岳人は後ろを振り返りながら慈郎の妹とゲームをしたは弱くてつまらなかった、だったり妹がうるさくてかなわなかった、といった話を聞いていた。聞き終わると、岳人は思い出したように言う。
「そういえばジロー、昨日ジローがいない間に話してたんだけどさ、今日放課後中等部のテニス部行くかんな」
行くか?という誘いではなく、勿論行くだろ、というノリの話し方がいかにも岳人らしい。
慈郎は当然のことながらその理由を問う。
「日吉の奴がさ、中々先輩離れ出来ないわけ!あいつもお子様だよなー」
日吉が聞いていたらいかにも向日先輩には言われたくありません、とでも言いそうな台詞である。
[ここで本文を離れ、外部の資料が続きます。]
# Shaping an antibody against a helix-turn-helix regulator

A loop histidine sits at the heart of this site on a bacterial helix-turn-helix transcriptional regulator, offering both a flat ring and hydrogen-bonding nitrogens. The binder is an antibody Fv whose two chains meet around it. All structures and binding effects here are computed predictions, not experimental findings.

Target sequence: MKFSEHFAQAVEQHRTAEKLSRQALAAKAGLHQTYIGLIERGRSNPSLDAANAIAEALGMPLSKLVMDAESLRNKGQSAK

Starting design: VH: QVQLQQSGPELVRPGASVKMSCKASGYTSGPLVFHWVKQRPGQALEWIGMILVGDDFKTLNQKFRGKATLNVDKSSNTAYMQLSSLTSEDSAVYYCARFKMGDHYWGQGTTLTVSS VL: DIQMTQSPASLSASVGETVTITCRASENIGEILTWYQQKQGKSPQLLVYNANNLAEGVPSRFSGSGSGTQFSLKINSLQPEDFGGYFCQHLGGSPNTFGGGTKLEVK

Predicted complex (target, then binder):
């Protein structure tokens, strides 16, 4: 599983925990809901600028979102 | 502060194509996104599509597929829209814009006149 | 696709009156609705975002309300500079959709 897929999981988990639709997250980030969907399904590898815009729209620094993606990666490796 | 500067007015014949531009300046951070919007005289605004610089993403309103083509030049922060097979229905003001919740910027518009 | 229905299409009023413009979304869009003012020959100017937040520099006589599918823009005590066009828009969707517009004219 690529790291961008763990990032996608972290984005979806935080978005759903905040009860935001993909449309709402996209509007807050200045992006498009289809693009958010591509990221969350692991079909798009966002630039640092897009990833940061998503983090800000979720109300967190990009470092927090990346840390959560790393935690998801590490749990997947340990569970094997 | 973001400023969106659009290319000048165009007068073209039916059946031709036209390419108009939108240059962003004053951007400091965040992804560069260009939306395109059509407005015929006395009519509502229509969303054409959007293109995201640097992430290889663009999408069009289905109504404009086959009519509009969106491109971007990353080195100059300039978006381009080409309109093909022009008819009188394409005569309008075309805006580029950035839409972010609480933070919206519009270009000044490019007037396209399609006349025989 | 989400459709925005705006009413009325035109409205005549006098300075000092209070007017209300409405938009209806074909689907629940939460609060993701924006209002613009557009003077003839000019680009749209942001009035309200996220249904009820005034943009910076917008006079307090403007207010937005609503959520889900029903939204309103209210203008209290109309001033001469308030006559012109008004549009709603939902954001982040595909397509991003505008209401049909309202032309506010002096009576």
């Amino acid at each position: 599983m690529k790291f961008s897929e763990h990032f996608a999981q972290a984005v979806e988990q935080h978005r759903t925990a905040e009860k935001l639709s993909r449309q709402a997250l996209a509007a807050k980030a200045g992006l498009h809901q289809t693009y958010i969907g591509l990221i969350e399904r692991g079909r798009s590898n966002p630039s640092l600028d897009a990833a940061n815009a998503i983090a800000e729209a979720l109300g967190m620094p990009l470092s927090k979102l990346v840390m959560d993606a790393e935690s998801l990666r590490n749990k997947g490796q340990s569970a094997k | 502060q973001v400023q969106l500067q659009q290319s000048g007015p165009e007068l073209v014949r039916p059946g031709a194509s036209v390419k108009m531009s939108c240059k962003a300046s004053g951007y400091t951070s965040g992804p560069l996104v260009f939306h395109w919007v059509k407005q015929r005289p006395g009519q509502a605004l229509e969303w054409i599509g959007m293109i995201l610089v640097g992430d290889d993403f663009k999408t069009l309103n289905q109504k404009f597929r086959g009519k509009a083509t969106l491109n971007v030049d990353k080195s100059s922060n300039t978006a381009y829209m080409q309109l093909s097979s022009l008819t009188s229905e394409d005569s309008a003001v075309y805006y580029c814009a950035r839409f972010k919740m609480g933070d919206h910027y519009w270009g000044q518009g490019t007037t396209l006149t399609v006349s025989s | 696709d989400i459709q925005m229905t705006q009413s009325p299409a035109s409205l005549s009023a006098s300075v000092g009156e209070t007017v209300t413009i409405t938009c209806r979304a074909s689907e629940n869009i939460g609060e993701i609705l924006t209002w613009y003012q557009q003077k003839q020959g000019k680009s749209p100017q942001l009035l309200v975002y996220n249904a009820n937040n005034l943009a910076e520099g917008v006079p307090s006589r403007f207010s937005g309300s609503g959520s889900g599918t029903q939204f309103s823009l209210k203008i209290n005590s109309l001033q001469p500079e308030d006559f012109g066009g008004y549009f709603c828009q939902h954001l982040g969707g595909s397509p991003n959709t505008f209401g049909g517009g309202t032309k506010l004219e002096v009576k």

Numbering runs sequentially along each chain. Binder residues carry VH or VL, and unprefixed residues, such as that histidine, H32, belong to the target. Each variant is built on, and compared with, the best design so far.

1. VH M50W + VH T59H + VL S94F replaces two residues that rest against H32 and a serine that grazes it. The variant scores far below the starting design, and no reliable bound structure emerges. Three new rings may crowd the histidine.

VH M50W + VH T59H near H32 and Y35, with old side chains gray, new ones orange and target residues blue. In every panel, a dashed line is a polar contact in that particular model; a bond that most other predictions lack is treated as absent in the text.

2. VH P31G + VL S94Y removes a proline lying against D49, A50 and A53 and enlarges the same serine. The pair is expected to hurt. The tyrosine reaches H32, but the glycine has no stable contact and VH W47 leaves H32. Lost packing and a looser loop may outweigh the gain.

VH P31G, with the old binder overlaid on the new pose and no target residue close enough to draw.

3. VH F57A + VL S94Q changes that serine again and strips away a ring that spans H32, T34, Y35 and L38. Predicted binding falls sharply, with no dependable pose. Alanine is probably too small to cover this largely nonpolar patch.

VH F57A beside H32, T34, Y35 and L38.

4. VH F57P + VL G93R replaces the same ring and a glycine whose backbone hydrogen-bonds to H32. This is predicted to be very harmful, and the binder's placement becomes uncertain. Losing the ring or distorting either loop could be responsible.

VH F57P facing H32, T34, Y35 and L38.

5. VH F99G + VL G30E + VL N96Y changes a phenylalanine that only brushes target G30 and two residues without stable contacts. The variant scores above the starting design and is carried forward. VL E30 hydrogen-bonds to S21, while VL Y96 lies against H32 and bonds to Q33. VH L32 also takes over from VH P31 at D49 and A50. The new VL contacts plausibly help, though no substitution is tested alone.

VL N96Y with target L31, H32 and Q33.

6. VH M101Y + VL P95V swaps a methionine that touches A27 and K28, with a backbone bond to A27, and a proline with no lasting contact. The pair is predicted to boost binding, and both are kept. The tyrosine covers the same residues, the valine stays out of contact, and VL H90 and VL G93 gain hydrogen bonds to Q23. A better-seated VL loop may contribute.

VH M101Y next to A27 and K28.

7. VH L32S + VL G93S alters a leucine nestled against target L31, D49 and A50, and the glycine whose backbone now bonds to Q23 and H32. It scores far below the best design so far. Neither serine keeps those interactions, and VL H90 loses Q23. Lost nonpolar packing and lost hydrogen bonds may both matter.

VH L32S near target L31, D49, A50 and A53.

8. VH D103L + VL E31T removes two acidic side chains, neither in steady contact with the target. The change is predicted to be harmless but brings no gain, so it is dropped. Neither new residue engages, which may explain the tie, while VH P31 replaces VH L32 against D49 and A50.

慈郎はふーん、と気のない返事をする。
それは眠いからなのだろうと岳人はその返事を気にしていないようだった。
「だからさ、一回喝入れて来ようって話。ジロー今日は帰んなよ」
「…んー」
そう言い終わると岳人は今にも眠りそうな慈郎を横目にクラスに尋ねてきた忍足と話し始めた。
慈郎は腕の中に顔をうずめる。眠気は体に確実に襲ってきているのに目を閉じてみても一向に眠れる気配はない。
慈郎は少し苛ついて窓の縁で肘をつく。複雑な気持ちだけが絡み合っていた。
日吉は可愛い後輩であるし、長太郎も樺地もかげがえのない存在だから頑張ってほしいと心から思っている気持ちのどこにも嘘はない。それでも、嫉妬のような気持ちだけが慈郎の心を焼いて焦がした。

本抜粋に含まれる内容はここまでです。